About this task » Return every line of the records that includes the string "bonds".

Excerpted records »
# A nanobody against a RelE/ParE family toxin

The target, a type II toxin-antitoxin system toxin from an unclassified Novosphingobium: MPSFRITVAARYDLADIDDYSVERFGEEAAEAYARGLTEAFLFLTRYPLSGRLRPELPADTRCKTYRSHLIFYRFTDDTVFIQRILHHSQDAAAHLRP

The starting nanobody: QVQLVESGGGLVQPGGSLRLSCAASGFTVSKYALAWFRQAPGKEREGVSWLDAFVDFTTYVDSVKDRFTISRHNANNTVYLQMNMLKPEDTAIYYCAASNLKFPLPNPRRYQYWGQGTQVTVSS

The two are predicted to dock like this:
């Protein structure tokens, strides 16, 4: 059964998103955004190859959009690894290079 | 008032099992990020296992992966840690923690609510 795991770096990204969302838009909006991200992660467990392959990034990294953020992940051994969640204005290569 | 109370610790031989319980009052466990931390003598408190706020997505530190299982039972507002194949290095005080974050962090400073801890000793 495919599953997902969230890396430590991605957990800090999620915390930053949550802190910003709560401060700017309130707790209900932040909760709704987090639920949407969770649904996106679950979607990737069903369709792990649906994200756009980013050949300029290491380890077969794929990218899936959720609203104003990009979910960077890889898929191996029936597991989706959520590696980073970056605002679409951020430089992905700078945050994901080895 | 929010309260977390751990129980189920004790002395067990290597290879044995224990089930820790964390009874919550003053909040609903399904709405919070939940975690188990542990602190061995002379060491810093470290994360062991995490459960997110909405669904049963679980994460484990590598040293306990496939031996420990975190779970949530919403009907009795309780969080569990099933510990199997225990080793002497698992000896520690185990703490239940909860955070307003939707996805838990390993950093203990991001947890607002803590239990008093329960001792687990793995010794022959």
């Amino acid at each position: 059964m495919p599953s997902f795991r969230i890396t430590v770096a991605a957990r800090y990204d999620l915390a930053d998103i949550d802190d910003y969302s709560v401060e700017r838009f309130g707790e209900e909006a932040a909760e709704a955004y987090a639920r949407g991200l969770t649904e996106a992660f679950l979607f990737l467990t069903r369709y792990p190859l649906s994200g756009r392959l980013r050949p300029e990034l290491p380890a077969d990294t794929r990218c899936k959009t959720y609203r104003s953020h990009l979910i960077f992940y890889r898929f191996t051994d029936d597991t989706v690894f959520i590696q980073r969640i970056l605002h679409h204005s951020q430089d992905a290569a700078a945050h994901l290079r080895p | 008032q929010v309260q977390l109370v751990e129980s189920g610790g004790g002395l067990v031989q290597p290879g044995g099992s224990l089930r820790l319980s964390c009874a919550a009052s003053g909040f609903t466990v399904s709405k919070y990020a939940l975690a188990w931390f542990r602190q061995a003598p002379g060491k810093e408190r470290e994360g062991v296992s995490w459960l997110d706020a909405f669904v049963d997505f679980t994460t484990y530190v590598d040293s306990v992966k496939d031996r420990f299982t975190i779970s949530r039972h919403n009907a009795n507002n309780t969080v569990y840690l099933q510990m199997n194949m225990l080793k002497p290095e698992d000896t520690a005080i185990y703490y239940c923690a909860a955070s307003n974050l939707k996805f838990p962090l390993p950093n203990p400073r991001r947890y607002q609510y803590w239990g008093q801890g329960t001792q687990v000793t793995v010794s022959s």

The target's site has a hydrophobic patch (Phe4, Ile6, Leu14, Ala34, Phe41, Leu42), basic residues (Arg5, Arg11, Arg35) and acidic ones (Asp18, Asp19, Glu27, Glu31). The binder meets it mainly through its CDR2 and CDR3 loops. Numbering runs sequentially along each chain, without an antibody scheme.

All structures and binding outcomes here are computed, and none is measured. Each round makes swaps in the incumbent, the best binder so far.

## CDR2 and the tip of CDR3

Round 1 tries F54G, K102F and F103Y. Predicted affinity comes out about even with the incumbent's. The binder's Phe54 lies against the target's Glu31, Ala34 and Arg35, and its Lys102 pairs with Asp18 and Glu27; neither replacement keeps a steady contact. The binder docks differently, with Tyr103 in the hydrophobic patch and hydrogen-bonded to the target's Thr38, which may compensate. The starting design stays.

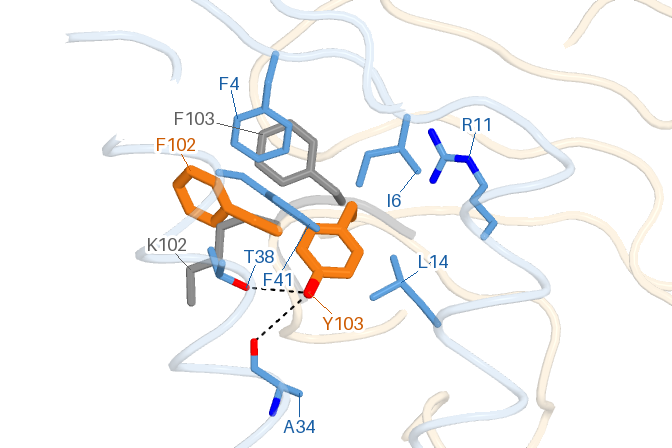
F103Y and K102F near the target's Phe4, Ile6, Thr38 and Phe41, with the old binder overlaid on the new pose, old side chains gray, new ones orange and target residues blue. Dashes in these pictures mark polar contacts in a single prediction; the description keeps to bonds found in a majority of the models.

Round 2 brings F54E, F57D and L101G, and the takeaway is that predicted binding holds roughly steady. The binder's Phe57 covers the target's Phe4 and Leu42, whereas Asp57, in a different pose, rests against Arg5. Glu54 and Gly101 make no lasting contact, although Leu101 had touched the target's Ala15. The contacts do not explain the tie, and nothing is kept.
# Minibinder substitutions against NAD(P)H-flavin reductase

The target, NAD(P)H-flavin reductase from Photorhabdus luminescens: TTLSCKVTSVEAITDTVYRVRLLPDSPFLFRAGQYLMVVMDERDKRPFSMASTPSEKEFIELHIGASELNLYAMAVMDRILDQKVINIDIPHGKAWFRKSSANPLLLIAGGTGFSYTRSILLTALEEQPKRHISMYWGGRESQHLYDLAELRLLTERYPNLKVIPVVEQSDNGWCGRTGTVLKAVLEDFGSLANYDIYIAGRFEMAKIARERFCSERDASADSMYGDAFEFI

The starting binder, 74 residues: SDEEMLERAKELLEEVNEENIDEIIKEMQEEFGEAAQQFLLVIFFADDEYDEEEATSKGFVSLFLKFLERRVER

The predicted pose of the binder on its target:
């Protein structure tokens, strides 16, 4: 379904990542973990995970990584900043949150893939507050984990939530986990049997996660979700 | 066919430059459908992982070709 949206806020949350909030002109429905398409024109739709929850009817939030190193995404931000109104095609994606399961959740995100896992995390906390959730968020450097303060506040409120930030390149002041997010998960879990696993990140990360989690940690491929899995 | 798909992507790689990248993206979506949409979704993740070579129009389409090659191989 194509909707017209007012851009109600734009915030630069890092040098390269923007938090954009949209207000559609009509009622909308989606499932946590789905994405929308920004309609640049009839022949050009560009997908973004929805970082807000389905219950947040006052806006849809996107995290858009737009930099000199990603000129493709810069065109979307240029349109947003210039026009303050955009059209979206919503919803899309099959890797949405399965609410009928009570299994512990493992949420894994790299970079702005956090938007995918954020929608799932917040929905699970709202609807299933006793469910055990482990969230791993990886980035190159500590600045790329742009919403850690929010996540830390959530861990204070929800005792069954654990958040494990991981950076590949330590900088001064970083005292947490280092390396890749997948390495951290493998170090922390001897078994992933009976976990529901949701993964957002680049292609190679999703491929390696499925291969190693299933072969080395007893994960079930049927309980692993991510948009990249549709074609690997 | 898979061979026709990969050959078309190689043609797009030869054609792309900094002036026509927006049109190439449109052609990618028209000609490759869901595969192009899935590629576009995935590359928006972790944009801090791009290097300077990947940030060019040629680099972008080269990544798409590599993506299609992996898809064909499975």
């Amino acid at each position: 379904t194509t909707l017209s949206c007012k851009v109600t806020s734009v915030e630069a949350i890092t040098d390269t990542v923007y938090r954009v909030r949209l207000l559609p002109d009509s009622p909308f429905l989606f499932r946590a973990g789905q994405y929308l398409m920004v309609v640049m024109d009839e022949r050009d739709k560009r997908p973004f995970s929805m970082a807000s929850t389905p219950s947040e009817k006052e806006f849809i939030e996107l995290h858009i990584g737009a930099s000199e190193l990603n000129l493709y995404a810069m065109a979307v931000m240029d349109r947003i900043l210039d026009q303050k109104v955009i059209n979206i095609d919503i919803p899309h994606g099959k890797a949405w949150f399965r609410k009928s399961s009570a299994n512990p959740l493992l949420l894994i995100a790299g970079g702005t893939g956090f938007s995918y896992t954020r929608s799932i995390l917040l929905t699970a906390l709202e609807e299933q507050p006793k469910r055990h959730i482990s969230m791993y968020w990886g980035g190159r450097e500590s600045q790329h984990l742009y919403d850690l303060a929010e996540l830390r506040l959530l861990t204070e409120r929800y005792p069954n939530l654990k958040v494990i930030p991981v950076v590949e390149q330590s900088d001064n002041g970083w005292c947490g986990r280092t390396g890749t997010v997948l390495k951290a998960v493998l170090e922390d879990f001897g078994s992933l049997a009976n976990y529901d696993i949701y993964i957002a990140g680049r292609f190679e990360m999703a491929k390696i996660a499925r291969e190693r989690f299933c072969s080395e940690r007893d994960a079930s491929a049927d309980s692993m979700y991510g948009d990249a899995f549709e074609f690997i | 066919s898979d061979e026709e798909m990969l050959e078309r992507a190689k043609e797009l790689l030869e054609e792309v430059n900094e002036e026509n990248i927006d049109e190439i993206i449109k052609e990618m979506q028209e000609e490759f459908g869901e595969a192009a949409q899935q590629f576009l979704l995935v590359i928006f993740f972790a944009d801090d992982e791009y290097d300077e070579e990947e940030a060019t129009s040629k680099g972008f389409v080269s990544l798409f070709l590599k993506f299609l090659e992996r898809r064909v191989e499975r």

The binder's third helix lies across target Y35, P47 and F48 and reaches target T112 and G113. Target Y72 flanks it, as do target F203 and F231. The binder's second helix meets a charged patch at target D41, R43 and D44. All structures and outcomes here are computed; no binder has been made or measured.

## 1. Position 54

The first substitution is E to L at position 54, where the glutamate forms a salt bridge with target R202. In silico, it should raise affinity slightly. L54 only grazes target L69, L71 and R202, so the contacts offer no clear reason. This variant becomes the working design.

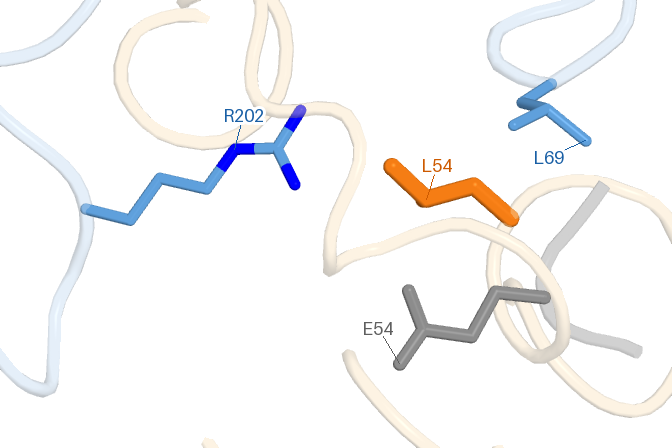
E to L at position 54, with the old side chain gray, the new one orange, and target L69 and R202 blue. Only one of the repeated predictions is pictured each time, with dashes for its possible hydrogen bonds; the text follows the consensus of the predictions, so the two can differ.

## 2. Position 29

...

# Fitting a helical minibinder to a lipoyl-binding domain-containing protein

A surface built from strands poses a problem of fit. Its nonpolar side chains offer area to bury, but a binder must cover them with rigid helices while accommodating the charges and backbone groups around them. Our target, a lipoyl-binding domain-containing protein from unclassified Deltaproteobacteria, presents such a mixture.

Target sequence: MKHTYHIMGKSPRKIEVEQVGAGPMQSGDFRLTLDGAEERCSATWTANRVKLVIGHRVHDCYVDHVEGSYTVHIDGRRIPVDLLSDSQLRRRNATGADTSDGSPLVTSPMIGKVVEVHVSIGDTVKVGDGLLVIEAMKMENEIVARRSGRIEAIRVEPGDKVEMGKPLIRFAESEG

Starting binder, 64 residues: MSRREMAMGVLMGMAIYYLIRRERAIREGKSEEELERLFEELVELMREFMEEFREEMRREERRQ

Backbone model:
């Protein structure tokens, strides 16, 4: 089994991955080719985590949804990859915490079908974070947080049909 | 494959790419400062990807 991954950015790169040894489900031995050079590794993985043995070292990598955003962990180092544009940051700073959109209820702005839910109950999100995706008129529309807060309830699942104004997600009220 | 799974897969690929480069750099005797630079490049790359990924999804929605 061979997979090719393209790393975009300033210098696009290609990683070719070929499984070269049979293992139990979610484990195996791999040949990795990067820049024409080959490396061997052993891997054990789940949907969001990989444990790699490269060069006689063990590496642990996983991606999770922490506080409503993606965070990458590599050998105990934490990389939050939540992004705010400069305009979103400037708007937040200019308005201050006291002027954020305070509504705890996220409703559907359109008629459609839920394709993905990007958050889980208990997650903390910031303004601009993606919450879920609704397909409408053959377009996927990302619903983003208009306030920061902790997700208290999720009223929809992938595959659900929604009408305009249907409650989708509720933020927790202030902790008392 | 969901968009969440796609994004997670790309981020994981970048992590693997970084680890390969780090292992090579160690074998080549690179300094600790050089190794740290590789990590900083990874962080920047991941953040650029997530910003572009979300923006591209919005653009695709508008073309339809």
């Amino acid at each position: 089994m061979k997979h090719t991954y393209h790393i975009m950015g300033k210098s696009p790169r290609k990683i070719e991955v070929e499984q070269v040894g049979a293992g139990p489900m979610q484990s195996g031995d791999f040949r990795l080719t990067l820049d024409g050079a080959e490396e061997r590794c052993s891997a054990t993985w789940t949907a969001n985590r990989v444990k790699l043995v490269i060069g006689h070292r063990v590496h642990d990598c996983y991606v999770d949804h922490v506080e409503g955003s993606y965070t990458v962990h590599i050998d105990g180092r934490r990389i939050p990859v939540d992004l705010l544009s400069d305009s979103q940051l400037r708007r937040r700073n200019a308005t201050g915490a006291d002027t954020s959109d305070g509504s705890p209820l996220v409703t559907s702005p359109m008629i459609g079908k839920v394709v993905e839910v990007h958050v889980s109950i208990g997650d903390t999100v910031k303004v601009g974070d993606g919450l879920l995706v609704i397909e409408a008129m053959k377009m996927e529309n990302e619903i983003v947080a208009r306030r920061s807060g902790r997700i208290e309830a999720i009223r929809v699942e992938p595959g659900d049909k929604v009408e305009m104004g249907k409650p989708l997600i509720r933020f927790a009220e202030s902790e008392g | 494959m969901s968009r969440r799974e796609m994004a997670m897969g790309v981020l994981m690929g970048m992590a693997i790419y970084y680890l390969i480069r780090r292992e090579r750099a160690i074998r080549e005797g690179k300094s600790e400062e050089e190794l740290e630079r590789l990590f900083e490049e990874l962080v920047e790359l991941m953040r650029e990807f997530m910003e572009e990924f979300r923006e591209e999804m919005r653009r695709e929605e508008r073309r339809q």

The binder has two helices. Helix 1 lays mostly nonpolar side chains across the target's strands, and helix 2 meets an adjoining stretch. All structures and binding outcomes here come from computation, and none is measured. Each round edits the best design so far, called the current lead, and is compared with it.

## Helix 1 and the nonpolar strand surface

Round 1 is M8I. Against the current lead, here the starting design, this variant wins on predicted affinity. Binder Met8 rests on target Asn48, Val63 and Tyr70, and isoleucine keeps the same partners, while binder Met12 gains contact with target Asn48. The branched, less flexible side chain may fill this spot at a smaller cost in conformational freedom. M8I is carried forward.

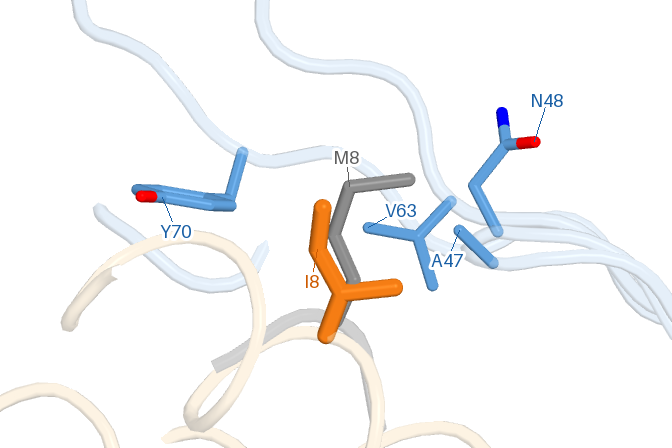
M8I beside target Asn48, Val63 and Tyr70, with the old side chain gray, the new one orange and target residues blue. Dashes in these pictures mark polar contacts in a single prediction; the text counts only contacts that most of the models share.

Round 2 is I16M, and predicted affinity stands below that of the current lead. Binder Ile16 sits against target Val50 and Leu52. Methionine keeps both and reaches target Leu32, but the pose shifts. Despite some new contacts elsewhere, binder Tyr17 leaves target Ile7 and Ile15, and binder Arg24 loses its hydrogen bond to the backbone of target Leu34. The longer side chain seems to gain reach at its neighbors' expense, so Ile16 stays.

Answer to this problem »
F103Y and K102F near the target's Phe4, Ile6, Thr38 and Phe41, with the old binder overlaid on the new pose, old side chains gray, new ones orange and target residues blue. Dashes in these pictures mark polar contacts in a single prediction; the description keeps to bonds found in a majority of the models.
E to L at position 54, with the old side chain gray, the new one orange, and target L69 and R202 blue. Only one of the repeated predictions is pictured each time, with dashes for its possible hydrogen bonds; the text follows the consensus of the predictions, so the two can differ.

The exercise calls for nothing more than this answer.